_What this task involves_.
Copy all lines containing the string "laid" from the records below.

_Source records_.
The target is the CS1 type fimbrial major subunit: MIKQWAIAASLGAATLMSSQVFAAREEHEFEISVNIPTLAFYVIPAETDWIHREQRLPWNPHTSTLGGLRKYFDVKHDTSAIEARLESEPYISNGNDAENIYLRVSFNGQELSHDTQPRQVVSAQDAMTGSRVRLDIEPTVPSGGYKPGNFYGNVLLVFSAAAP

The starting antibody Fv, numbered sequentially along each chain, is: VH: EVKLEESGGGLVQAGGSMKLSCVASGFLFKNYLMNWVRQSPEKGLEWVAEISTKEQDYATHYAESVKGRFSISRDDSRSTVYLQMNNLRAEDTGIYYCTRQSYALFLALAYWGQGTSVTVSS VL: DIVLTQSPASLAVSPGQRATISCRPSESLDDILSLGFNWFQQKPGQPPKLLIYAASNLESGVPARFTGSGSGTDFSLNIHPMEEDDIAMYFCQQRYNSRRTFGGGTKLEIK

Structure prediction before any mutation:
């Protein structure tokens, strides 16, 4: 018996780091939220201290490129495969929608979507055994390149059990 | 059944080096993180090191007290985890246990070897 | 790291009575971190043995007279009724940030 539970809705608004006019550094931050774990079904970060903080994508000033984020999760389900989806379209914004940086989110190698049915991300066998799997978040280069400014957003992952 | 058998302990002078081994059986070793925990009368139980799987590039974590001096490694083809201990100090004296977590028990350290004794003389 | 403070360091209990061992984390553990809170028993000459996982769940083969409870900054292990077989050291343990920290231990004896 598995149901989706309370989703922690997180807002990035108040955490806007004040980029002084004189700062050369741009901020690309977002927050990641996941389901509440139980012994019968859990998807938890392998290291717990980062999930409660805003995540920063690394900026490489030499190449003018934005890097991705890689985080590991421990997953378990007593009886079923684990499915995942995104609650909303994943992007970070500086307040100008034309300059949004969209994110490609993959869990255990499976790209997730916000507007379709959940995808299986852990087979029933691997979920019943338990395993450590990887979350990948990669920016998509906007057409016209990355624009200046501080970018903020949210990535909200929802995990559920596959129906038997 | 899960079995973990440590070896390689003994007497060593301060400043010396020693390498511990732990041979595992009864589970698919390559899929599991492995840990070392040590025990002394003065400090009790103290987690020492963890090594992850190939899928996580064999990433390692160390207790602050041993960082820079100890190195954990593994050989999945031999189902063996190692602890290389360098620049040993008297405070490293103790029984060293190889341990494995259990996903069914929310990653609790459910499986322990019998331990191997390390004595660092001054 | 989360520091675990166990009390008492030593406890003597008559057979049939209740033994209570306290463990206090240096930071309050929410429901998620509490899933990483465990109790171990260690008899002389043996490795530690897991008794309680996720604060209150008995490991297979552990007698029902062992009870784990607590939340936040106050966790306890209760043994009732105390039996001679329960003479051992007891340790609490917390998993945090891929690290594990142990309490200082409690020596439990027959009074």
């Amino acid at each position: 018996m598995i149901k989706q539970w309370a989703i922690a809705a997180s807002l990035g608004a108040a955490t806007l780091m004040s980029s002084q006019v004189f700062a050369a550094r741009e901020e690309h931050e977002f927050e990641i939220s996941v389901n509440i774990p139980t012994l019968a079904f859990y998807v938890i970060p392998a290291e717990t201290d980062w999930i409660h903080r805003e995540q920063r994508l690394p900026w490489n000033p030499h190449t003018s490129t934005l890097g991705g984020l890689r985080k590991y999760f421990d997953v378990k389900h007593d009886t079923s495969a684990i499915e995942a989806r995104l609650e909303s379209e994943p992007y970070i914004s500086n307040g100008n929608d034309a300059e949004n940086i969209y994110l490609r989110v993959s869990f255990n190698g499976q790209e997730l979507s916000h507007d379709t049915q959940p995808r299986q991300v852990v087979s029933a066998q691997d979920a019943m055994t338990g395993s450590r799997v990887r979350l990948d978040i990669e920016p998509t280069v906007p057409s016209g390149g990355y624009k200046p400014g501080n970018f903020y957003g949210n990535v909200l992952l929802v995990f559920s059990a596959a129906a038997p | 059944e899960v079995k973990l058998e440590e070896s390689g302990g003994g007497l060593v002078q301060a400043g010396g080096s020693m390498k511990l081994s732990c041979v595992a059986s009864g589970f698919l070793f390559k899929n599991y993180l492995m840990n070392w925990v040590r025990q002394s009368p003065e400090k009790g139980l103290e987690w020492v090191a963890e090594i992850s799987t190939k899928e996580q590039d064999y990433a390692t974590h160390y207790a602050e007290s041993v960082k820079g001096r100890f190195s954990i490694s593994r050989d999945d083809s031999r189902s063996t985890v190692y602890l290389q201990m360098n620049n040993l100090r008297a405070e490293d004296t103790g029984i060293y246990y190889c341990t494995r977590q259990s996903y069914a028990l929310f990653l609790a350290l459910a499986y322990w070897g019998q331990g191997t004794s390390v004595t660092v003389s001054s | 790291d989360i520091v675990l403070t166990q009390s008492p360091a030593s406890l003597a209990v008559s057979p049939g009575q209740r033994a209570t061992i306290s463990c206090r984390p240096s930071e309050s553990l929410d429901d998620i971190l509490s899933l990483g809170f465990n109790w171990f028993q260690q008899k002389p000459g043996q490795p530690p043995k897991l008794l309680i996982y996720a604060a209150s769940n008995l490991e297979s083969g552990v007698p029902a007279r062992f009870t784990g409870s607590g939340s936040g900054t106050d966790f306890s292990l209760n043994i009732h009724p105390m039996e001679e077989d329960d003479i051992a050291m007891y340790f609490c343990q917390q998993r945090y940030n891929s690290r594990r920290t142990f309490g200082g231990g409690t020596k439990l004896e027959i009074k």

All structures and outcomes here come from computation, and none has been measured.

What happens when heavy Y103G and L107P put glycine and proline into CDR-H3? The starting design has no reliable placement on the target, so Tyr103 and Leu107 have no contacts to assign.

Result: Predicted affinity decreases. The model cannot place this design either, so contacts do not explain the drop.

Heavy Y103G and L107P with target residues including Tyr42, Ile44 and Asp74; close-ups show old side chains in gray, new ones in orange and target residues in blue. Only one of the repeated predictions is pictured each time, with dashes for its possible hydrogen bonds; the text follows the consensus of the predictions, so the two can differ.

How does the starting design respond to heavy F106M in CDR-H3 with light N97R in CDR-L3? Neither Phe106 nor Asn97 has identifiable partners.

--

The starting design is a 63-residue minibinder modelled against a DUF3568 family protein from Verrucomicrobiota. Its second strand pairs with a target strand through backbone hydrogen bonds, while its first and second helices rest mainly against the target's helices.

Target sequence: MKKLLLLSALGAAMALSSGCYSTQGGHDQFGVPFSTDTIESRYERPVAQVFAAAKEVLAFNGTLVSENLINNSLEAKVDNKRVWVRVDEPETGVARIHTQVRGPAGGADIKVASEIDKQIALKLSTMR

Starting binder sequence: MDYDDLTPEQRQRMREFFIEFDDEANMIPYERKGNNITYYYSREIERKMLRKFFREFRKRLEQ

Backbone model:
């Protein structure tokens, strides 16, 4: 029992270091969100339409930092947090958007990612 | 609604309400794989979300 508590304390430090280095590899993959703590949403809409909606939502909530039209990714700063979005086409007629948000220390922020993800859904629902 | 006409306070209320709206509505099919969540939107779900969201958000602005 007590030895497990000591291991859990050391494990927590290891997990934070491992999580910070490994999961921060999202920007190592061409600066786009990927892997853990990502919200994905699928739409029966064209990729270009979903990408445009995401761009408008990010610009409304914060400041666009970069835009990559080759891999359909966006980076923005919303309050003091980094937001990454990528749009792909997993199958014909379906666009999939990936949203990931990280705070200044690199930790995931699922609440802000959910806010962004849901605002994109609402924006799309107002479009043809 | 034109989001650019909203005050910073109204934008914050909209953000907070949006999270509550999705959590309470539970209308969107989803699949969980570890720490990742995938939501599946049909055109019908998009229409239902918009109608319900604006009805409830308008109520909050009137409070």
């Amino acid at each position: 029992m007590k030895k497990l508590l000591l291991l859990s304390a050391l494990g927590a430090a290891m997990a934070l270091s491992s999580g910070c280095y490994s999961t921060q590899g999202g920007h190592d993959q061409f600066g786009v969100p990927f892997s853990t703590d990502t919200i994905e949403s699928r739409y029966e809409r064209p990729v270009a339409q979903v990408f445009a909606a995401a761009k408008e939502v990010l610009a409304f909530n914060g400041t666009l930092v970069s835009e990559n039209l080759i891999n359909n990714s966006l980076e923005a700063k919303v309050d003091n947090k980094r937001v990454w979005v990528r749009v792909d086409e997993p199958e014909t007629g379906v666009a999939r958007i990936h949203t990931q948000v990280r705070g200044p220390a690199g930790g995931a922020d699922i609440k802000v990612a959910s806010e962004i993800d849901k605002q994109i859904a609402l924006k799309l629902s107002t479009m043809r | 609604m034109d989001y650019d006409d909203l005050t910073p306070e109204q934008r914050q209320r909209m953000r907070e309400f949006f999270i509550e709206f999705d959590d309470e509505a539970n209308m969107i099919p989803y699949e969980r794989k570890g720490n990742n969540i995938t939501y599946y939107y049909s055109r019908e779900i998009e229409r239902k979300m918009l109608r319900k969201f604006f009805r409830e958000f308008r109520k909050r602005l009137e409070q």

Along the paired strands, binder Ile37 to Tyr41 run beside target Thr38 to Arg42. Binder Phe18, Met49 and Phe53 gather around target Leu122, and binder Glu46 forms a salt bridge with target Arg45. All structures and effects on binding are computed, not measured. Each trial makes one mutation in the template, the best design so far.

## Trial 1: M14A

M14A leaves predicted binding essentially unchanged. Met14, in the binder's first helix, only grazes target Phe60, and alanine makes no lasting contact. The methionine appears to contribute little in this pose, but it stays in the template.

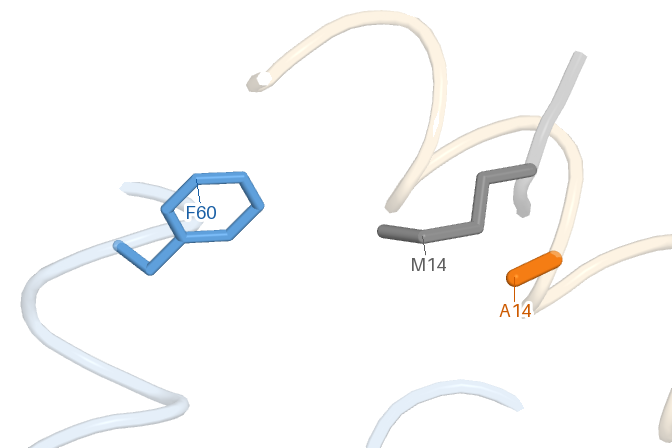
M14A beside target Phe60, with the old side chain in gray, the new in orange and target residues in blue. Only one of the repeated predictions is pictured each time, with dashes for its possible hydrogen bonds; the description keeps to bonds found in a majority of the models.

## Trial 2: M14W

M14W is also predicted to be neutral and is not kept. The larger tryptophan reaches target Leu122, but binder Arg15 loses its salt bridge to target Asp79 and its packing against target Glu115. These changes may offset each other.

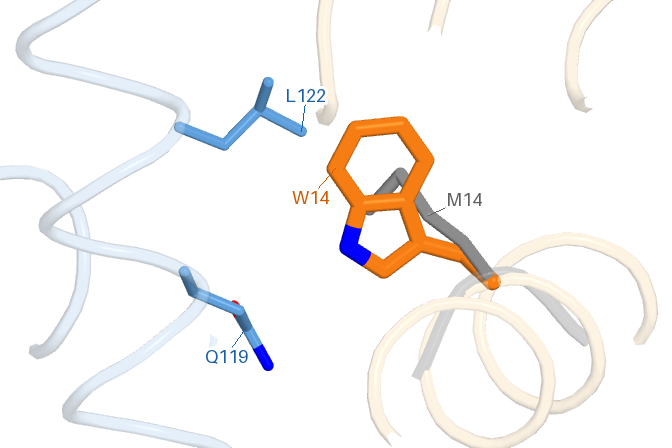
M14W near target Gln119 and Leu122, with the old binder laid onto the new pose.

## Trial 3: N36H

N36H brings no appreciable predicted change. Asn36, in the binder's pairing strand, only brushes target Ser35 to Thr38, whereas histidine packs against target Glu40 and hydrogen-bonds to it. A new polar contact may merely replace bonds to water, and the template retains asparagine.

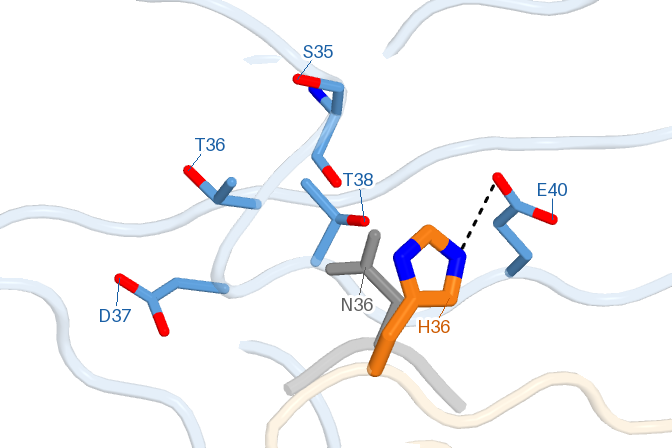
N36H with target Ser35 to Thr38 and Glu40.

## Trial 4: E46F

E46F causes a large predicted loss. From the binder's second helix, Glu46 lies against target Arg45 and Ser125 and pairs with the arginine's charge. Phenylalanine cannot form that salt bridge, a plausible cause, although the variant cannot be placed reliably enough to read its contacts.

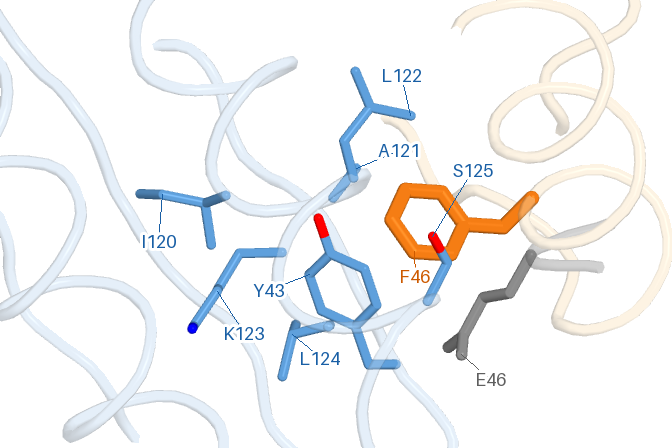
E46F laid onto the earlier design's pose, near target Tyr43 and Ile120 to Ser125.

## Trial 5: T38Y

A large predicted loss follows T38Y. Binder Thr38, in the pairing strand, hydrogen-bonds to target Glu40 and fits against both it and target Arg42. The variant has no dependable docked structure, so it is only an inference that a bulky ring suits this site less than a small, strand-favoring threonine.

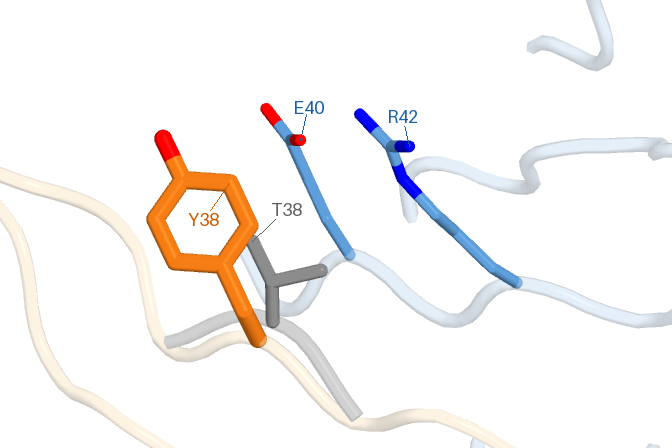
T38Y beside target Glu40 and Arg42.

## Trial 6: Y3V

_Answer section_.
M14W near target Gln119 and Leu122, with the old binder laid onto the new pose.
E46F laid onto the earlier design's pose, near target Tyr43 and Ile120 to Ser125.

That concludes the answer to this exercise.